Saved data entries

════════════════════

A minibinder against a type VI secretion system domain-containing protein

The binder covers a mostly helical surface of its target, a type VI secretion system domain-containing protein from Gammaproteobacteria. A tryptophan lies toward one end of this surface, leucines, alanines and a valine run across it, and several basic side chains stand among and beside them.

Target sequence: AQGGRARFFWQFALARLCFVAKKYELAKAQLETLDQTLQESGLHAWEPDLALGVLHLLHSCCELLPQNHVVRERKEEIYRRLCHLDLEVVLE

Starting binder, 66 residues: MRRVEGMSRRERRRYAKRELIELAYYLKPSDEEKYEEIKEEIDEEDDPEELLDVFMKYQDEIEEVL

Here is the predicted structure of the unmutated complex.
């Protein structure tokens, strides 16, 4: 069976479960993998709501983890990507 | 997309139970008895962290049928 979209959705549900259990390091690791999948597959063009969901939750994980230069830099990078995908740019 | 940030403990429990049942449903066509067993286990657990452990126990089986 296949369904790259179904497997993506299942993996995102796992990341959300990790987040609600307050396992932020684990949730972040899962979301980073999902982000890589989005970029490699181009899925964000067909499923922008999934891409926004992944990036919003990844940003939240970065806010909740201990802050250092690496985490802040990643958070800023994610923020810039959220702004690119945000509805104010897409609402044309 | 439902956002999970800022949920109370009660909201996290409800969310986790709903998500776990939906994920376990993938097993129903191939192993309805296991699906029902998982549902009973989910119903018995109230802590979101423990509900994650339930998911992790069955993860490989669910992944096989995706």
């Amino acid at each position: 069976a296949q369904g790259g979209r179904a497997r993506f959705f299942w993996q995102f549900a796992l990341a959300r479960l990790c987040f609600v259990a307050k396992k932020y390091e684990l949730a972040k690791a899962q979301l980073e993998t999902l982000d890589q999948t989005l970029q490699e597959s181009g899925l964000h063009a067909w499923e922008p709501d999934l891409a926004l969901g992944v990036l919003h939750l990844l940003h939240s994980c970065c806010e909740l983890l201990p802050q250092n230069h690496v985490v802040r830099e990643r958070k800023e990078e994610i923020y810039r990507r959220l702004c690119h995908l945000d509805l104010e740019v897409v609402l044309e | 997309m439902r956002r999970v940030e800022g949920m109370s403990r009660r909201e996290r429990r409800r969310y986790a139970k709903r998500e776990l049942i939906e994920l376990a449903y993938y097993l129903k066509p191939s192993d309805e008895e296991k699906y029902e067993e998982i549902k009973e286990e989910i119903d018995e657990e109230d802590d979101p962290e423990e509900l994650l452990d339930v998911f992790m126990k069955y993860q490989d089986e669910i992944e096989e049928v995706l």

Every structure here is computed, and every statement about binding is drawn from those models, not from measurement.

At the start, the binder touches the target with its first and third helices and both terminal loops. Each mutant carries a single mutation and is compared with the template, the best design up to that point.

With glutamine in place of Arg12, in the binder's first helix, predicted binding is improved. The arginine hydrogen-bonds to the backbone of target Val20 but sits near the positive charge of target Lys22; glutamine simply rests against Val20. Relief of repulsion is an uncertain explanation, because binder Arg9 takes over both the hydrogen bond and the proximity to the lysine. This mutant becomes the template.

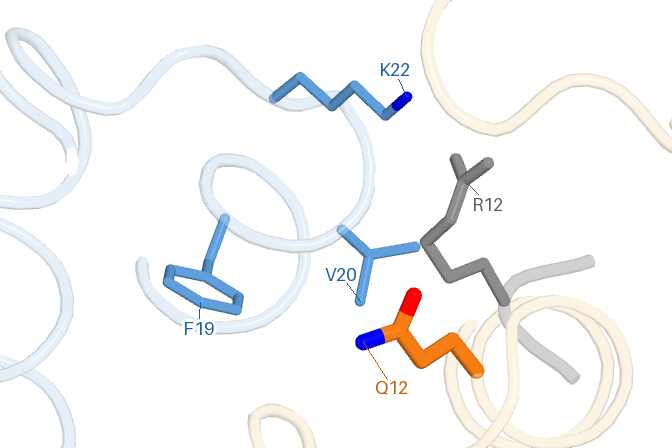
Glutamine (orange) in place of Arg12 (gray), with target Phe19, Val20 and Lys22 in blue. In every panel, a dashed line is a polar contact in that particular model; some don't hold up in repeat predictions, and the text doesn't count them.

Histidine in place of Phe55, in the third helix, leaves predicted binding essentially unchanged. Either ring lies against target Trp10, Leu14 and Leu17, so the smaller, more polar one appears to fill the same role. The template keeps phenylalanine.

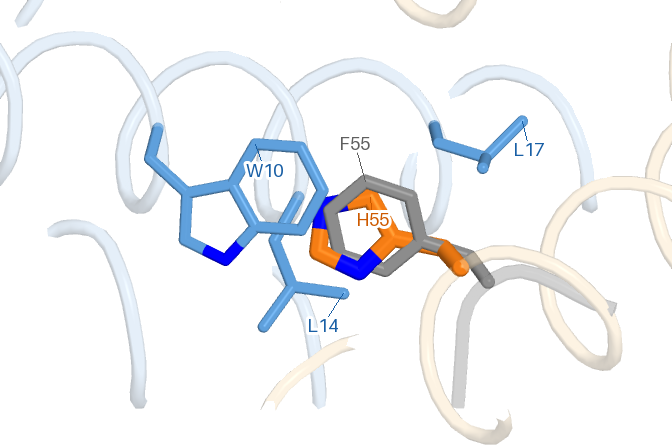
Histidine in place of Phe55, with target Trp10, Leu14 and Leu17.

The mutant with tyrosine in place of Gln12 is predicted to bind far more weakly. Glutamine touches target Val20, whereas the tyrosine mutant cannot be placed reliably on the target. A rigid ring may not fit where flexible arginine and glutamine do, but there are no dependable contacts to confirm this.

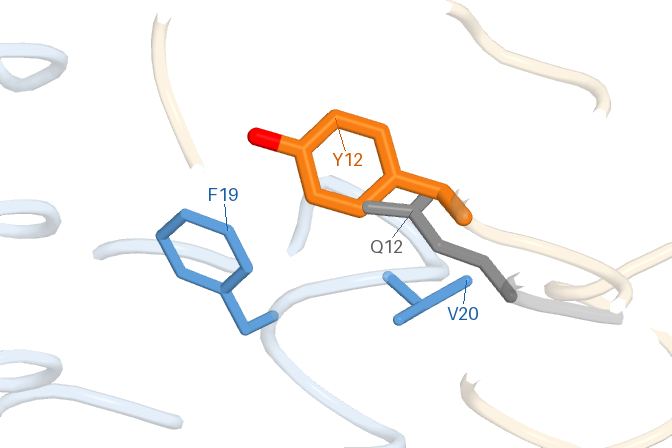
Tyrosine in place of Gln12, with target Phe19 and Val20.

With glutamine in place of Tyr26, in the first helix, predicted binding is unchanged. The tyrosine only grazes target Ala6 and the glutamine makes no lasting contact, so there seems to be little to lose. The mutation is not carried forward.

════════════════════

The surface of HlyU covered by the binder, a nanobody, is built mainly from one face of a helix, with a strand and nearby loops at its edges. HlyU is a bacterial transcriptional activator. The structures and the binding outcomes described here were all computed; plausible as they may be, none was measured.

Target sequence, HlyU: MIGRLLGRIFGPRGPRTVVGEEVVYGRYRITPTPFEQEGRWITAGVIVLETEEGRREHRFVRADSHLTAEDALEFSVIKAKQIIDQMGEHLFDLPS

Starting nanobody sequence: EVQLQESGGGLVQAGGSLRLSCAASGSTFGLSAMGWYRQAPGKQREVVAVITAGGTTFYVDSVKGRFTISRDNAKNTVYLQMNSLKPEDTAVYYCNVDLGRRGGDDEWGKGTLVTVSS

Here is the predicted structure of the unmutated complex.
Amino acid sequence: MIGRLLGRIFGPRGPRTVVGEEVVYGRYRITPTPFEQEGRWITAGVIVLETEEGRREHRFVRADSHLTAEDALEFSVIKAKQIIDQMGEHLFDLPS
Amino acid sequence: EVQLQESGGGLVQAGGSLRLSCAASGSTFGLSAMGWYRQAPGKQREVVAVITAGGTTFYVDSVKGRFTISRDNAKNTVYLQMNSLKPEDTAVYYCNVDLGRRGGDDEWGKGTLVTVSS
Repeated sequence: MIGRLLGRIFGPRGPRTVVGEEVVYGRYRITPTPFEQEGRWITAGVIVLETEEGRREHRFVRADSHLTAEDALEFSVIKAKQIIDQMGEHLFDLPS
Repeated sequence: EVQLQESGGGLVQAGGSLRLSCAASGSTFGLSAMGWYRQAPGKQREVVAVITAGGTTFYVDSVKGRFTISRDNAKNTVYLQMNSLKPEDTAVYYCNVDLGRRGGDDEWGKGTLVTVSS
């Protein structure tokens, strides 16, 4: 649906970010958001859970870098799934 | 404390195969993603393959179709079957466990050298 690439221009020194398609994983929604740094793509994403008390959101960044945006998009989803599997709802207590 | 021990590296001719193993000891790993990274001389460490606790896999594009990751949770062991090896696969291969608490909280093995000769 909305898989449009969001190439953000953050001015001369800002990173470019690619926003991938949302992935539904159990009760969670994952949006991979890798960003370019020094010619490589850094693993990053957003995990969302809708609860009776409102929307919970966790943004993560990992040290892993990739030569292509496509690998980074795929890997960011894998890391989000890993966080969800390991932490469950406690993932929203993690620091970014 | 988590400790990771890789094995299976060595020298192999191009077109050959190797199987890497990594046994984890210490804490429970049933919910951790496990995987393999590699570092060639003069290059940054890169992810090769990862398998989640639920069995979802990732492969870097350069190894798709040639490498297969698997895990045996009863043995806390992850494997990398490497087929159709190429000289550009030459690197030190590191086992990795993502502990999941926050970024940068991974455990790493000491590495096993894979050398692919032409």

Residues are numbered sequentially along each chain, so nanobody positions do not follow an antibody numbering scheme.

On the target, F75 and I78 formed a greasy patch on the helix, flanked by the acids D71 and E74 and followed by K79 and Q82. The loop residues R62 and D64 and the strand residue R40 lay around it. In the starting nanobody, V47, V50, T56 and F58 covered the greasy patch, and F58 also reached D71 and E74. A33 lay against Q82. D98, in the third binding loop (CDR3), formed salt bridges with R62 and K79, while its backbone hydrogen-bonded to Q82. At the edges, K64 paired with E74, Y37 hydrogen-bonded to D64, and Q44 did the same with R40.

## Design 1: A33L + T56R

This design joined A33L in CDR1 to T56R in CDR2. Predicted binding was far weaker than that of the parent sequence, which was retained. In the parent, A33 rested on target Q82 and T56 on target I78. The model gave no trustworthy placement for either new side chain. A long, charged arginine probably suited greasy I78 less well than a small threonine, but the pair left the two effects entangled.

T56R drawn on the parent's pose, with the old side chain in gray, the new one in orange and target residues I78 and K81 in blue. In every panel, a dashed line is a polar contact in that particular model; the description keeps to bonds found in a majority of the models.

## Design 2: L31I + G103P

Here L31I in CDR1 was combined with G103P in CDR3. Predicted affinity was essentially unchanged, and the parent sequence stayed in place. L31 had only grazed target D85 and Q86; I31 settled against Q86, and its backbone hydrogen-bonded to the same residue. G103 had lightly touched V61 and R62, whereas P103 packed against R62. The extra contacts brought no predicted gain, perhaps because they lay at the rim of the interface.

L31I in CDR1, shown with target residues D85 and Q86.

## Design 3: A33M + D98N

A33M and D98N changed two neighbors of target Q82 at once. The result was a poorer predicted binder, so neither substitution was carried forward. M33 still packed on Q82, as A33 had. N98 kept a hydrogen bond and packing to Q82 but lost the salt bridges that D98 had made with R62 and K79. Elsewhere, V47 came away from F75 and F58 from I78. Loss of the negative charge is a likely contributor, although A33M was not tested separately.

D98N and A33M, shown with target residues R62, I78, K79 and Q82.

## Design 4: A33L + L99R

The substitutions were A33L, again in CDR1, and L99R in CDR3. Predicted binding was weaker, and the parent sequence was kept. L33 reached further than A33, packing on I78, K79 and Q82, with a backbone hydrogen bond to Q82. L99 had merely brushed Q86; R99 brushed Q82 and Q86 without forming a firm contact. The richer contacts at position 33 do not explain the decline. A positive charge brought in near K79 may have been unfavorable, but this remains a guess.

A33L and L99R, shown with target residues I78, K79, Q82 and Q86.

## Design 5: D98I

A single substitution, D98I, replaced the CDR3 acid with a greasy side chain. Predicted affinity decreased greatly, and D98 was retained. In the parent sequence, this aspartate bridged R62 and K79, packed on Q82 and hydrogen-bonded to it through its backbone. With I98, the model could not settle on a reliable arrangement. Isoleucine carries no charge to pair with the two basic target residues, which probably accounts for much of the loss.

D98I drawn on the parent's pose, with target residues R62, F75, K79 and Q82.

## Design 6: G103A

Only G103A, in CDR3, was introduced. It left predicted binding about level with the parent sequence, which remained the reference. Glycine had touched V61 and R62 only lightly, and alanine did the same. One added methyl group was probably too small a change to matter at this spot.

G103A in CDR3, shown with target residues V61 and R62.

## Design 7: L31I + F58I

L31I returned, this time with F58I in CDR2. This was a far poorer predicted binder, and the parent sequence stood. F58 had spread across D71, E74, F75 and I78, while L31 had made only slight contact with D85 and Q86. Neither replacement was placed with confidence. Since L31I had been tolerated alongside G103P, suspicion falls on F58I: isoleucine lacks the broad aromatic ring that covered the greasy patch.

════════════════════

* Exercise details:
Find the line with "This design joined" in the entries above. Retype it and each line after it, exactly, through the line with "## Design 3: A33M + D98N", and stop there.

* Answer to this problem:
This design joined A33L in CDR1 to T56R in CDR2. Predicted binding was far weaker than that of the parent sequence, which was retained. In the parent, A33 rested on target Q82 and T56 on target I78. The model gave no trustworthy placement for either new side chain. A long, charged arginine probably suited greasy I78 less well than a small threonine, but the pair left the two effects entangled.

T56R drawn on the parent's pose, with the old side chain in gray, the new one in orange and target residues I78 and K81 in blue. In every panel, a dashed line is a polar contact in that particular model; the description keeps to bonds found in a majority of the models.

## Design 2: L31I + G103P

Here L31I in CDR1 was combined with G103P in CDR3. Predicted affinity was essentially unchanged, and the parent sequence stayed in place. L31 had only grazed target D85 and Q86; I31 settled against Q86, and its backbone hydrogen-bonded to the same residue. G103 had lightly touched V61 and R62, whereas P103 packed against R62. The extra contacts brought no predicted gain, perhaps because they lay at the rim of the interface.

L31I in CDR1, shown with target residues D85 and Q86.

## Design 3: A33M + D98N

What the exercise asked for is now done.